*** Block opens ***
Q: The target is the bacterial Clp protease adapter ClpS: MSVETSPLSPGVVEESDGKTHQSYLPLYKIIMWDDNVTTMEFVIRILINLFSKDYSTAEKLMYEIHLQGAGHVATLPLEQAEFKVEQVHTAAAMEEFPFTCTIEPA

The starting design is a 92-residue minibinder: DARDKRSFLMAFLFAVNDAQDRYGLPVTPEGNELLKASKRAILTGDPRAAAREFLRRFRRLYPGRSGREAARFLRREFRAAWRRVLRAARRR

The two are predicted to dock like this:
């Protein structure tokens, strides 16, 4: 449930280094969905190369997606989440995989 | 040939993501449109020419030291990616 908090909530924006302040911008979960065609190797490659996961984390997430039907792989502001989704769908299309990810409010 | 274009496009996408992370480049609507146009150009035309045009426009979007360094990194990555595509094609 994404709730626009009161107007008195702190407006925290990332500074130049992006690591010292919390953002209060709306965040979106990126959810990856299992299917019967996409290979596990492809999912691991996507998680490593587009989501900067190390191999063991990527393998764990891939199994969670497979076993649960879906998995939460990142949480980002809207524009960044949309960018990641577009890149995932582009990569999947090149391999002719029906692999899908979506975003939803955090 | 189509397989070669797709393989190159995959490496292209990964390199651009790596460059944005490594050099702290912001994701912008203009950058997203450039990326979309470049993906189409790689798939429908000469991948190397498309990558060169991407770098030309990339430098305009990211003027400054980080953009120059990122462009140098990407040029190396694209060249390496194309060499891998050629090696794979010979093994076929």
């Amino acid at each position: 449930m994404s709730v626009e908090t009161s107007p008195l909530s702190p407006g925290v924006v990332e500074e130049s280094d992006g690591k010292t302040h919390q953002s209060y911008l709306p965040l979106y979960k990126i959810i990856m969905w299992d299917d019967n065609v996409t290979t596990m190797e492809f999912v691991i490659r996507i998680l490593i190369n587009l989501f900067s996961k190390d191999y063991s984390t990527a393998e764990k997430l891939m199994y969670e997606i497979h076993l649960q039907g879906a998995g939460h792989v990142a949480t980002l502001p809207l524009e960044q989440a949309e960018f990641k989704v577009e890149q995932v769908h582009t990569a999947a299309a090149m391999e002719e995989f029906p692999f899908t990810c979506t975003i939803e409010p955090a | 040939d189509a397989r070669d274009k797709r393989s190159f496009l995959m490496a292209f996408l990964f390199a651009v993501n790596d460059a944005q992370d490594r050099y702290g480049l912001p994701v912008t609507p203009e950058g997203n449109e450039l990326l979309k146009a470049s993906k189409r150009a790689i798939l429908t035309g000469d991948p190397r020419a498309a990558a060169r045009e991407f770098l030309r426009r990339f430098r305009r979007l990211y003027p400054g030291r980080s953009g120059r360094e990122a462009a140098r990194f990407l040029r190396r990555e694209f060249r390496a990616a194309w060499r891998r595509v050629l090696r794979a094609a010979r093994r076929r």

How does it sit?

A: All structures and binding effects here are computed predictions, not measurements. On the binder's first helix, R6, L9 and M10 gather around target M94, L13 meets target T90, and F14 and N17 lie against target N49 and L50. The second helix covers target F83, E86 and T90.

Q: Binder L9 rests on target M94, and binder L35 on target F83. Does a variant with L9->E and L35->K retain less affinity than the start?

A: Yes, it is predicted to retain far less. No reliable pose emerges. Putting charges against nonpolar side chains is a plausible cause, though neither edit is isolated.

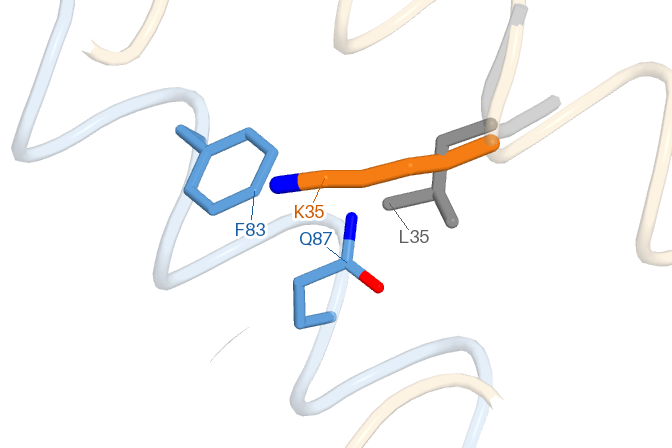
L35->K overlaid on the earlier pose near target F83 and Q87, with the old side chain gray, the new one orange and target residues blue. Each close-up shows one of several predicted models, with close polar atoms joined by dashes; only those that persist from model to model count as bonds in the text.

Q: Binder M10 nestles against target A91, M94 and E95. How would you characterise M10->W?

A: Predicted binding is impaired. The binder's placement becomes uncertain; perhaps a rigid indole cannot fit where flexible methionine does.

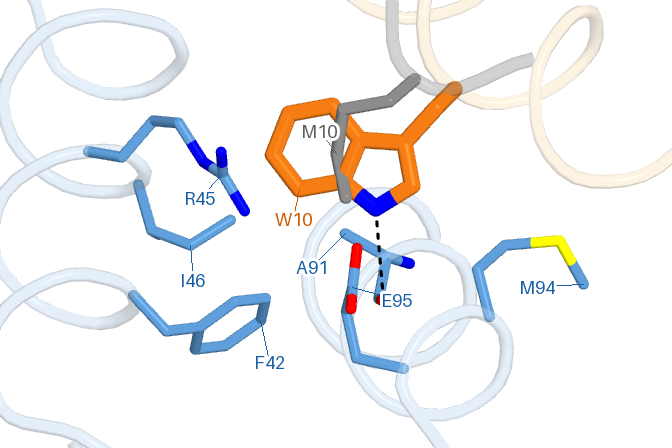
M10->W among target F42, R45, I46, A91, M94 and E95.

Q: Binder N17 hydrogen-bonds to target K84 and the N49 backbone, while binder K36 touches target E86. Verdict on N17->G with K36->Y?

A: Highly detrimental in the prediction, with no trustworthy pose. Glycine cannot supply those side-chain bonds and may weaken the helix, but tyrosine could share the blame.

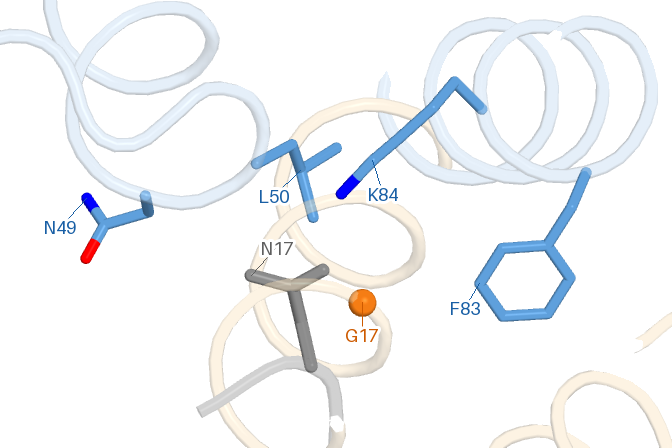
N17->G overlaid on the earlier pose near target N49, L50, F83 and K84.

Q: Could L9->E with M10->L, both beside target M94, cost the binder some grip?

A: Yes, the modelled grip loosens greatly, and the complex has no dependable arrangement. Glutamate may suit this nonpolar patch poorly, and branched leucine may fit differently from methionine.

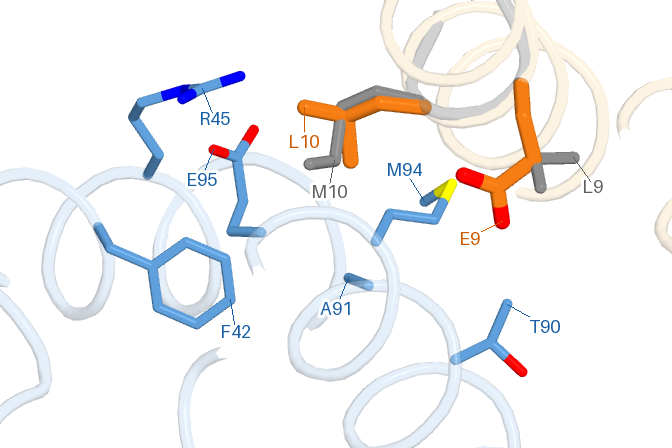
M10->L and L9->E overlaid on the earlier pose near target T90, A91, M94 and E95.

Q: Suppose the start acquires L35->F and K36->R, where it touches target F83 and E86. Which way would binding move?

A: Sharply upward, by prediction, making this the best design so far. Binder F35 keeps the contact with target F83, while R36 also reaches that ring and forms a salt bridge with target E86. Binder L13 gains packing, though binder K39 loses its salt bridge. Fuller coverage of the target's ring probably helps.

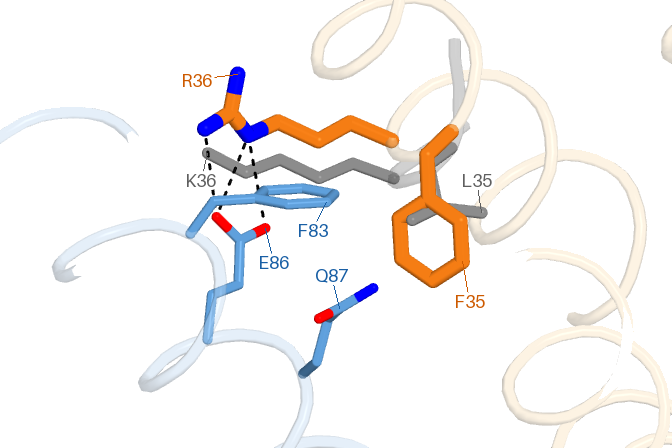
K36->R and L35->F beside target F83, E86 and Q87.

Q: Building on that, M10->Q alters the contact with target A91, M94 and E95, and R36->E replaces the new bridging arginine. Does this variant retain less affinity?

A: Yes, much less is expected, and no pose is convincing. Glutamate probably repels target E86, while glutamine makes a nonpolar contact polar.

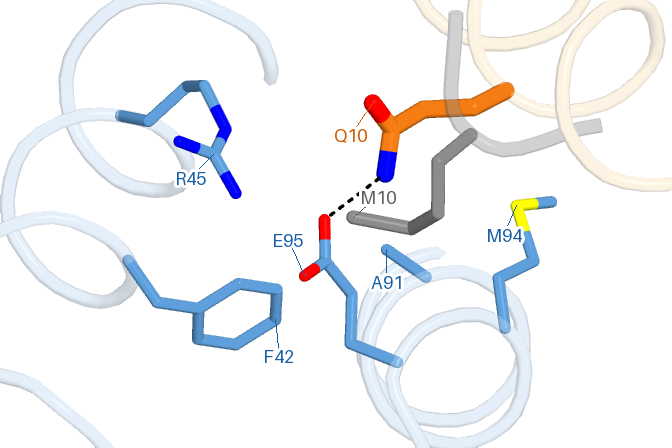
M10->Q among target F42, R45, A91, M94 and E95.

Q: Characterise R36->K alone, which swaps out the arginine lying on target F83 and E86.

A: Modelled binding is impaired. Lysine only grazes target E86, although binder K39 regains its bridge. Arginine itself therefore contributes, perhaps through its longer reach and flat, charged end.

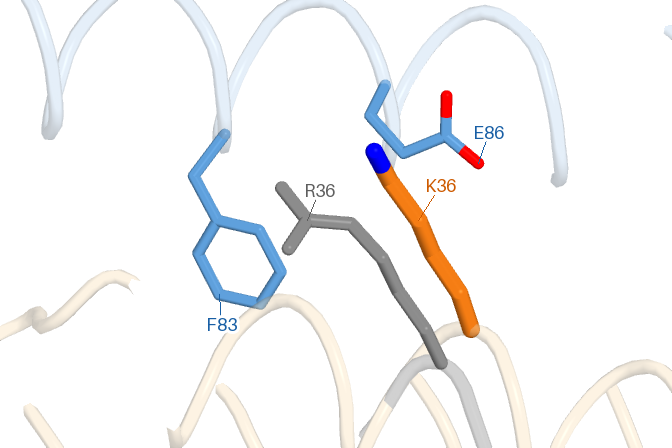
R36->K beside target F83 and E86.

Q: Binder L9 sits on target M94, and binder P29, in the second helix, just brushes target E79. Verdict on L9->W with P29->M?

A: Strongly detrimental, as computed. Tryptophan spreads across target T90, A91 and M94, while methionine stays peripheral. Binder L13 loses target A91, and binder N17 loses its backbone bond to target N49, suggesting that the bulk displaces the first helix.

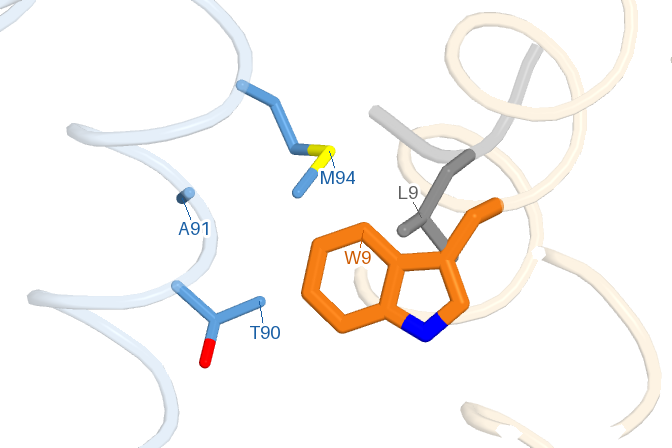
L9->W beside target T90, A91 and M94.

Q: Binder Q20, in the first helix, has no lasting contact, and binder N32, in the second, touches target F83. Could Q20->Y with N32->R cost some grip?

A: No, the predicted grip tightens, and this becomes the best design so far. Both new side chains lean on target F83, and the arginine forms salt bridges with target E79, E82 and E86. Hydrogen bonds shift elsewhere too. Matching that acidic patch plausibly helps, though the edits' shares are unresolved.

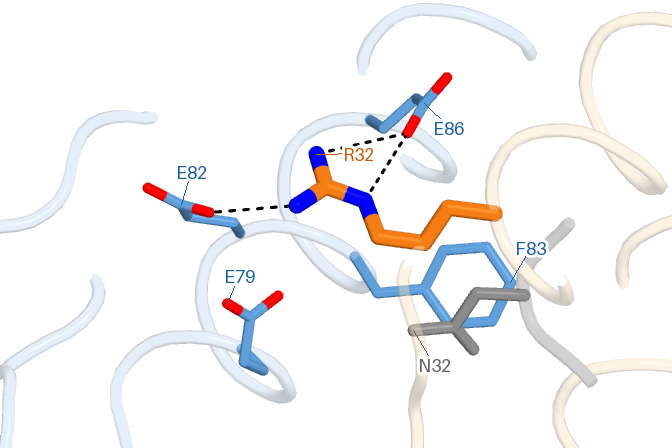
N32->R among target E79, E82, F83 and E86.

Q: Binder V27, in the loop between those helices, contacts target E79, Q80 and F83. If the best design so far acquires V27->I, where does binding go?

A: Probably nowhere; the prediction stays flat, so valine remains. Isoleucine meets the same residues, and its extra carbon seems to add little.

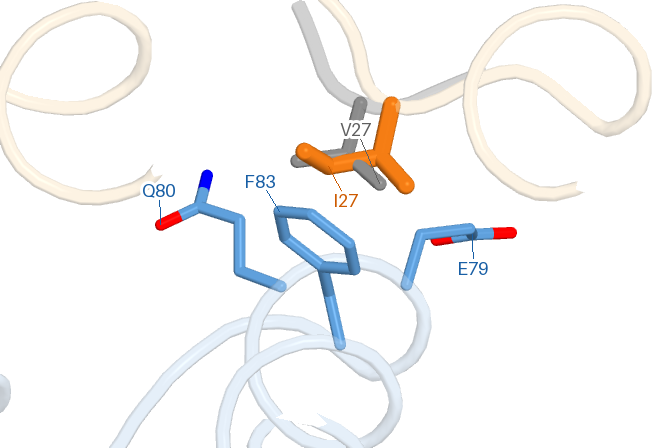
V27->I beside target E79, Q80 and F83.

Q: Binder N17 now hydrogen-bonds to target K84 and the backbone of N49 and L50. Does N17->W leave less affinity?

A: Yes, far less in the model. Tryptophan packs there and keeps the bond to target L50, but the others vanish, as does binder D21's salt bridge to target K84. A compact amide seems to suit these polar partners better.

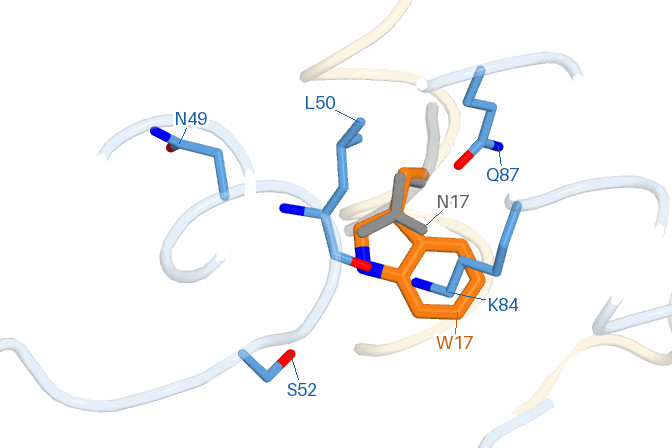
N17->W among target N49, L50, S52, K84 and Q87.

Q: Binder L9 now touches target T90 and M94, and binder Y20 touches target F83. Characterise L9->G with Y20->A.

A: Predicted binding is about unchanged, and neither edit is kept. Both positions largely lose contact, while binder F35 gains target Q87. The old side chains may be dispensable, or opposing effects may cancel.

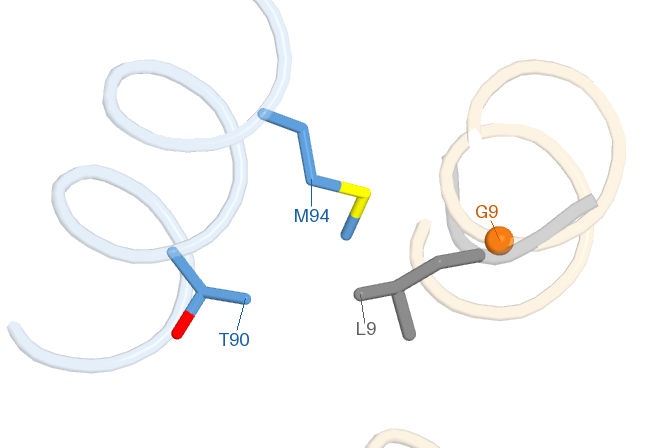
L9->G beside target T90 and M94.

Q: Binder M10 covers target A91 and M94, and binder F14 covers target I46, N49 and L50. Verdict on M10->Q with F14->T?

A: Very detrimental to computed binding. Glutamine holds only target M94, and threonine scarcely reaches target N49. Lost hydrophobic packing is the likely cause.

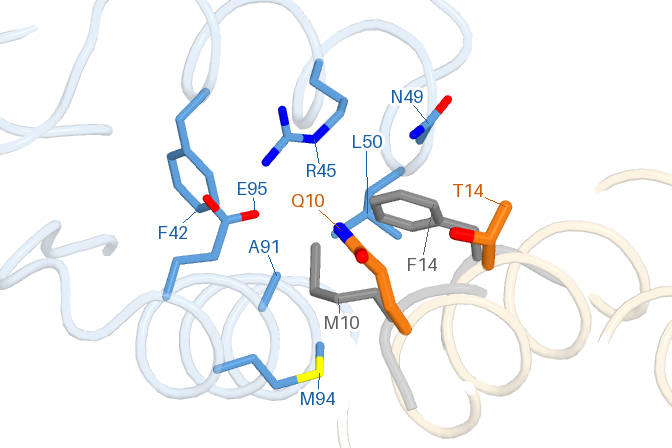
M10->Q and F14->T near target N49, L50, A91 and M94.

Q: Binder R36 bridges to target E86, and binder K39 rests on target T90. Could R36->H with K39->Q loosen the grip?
*** Block closes ***
Skipping every picture, transcribe exactly the lines above from the one containing "M10->Q among target" through the one containing "N32->R among target E79, E82, F83 and E86.", both included.

• **Exercise solution**:
M10->Q among target F42, R45, A91, M94 and E95.

Q: Characterise R36->K alone, which swaps out the arginine lying on target F83 and E86.

A: Modelled binding is impaired. Lysine only grazes target E86, although binder K39 regains its bridge. Arginine itself therefore contributes, perhaps through its longer reach and flat, charged end.

R36->K beside target F83 and E86.

Q: Binder L9 sits on target M94, and binder P29, in the second helix, just brushes target E79. Verdict on L9->W with P29->M?

A: Strongly detrimental, as computed. Tryptophan spreads across target T90, A91 and M94, while methionine stays peripheral. Binder L13 loses target A91, and binder N17 loses its backbone bond to target N49, suggesting that the bulk displaces the first helix.

L9->W beside target T90, A91 and M94.

Q: Binder Q20, in the first helix, has no lasting contact, and binder N32, in the second, touches target F83. Could Q20->Y with N32->R cost some grip?

A: No, the predicted grip tightens, and this becomes the best design so far. Both new side chains lean on target F83, and the arginine forms salt bridges with target E79, E82 and E86. Hydrogen bonds shift elsewhere too. Matching that acidic patch plausibly helps, though the edits' shares are unresolved.

N32->R among target E79, E82, F83 and E86.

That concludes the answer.